Chute stumbled toward him. There was nothing she could do. She was in a generic, no weapons or skill sets. Streeter was fully fleshed. He put his hand out as she neared and thumped his chest, effortlessly keeping her at arm’s length. His stomach gurgled and he began to gag. His cheeks turned purple, his eyes bulging.
I’d seen him pull this gig before.
He cupped his hands and opened his mouth. An egg came out dripping with slime. I would’ve been nice to cut off the olfactories. Chute fell back and dry-heaved. I held it together until he wiped his lips with the back of his hand, sticky goo smearing his hairy forearm, and cracked the egg. Inside a layer of dripping mucus was a metallic ball
“Wait,” I said.
Something didn’t feel right. Again with the intuition telling me something was off. There were legal issues. We could be arrested, fined, have our accounts terminated, or just grounded for life. Hacking a family account was playing by a new set of rules
But it was more than that.
Was it because it was too easy? Or did it have something to do with the strange rippled air I’d seen in the hallway, the odd flashbacks of caves. Maybe I was losing it, infected with data worm of paranoia that would cripple my sim mode. No one knew when the line between reality and virtualmode was blurring and reality confusion first began.

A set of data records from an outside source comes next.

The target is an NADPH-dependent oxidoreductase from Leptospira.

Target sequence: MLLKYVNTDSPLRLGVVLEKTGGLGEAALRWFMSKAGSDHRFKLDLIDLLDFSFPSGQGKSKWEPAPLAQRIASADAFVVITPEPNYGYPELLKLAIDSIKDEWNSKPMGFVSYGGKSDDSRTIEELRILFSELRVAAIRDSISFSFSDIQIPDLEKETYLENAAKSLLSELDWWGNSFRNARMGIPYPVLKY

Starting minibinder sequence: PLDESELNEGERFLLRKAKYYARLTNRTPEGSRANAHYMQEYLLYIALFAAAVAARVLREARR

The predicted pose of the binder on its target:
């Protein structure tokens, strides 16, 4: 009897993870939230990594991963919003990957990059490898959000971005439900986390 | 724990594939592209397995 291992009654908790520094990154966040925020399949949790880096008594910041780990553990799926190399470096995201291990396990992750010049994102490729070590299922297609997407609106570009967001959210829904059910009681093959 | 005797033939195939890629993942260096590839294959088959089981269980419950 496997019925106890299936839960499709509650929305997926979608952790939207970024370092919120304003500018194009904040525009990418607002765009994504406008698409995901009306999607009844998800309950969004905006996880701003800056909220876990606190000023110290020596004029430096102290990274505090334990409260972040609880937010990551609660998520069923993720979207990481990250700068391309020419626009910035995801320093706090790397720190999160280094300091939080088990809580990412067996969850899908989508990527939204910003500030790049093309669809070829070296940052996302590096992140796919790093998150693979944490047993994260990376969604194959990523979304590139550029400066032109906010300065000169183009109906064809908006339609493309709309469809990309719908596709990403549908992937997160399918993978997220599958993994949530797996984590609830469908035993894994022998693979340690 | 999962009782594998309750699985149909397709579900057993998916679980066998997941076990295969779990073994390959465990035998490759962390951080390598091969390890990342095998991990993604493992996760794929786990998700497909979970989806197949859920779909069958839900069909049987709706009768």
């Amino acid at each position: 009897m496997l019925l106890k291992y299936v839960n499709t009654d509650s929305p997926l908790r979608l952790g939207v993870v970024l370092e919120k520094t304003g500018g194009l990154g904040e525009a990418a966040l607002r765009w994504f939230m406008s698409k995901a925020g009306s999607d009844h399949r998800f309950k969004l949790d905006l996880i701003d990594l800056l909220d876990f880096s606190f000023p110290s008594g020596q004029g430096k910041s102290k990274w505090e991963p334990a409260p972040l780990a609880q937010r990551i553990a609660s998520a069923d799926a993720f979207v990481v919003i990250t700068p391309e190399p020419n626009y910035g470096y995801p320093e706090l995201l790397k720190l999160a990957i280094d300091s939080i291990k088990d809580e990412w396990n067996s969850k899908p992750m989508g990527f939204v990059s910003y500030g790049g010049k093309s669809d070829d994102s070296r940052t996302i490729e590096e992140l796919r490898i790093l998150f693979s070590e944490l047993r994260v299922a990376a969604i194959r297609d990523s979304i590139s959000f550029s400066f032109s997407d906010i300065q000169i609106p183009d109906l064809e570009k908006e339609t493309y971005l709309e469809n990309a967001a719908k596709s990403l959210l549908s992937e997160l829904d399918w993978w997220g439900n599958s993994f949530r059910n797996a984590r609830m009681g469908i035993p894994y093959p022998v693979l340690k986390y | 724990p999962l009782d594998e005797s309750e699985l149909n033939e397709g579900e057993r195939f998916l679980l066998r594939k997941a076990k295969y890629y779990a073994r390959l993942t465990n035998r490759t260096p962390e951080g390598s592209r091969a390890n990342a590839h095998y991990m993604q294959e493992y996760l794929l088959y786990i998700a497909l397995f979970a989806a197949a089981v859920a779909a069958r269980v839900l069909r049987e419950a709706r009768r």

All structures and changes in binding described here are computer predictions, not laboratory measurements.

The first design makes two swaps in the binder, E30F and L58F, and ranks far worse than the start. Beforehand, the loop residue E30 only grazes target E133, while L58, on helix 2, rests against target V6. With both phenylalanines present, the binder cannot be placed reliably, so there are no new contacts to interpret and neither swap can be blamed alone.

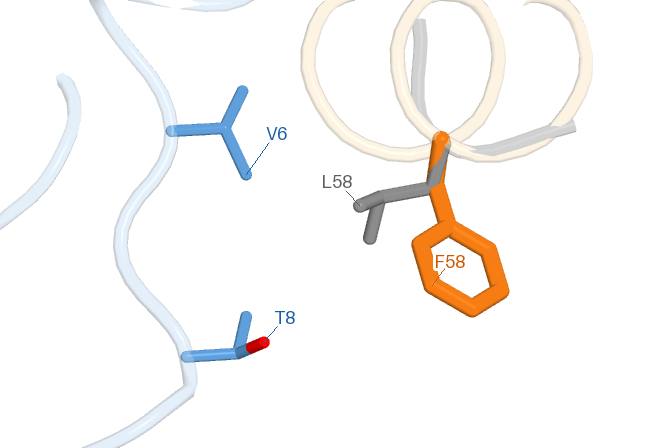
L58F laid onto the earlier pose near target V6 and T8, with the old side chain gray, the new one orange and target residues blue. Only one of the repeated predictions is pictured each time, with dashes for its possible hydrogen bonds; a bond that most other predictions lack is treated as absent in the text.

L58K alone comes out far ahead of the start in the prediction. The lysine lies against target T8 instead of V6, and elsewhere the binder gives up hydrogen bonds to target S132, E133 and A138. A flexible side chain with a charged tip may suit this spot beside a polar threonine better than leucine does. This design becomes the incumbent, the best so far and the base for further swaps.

I held up my hand but Streeter wasn’t listening. We were operating in a thin slice of stealth mode where Buxbee couldn’t see us and our actions weren’t traceable. There was no time to debate the consequences. He tossed the hack ball. It stuck to the vault door, began to slide and slowly came to a stop.
The room shuddered.
Steam wafted in the nasty, rotten egg tendrils. My vision blurred and my chest burned. A strange side effect since I wasn’t really breathing and these weren’t my actual eyes. This could be the start of reality confusion. A hole dissolved around the hack back, the stainless steel surface beginning to glow. The wheel began to sag.
Thoomp.
A red-hot hole was left behind. In a moment, the vault door would melt like candle wax and Streeter would have digital access to everything that family owned: finances, heirlooms, documents, family secrets. Everything. Even if he left all that untouched, if he just dragged out Josh’s account and torched it like gasoline-soaked tissue, the family was not going to be happy. It really didn’t take intuition to see that they would look for us. They would find us.
We crossed a line.
“What have you done?” I said.
A moment of stillness filled the room. The hissing fell quiet like a fuse burning to the very end, that moment between anticipation and world-wrecking destruction. Streeter’s bushy eyebrows pinched together. He took one thundering step.
There were times I would wonder if I just bailed out at that moment, none of this would have happened to me. But that wasn’t true. Everything would’ve unfolded exactly as it did, just a different route on the same journey. It started like a distant train, the rumbling of steel wheels beneath our feet.
The hurricane arrived.
A fierce vacuum whistled through the hole. Streeter teetered and ripped an axe from his chest, driving it into the floor before the gale force sucked him inside the vault. His spike-studded boots carved tracks in the floor, only the iron spike of his battle-axe held him.
“Code bailout!” His voice was a distant, useless call.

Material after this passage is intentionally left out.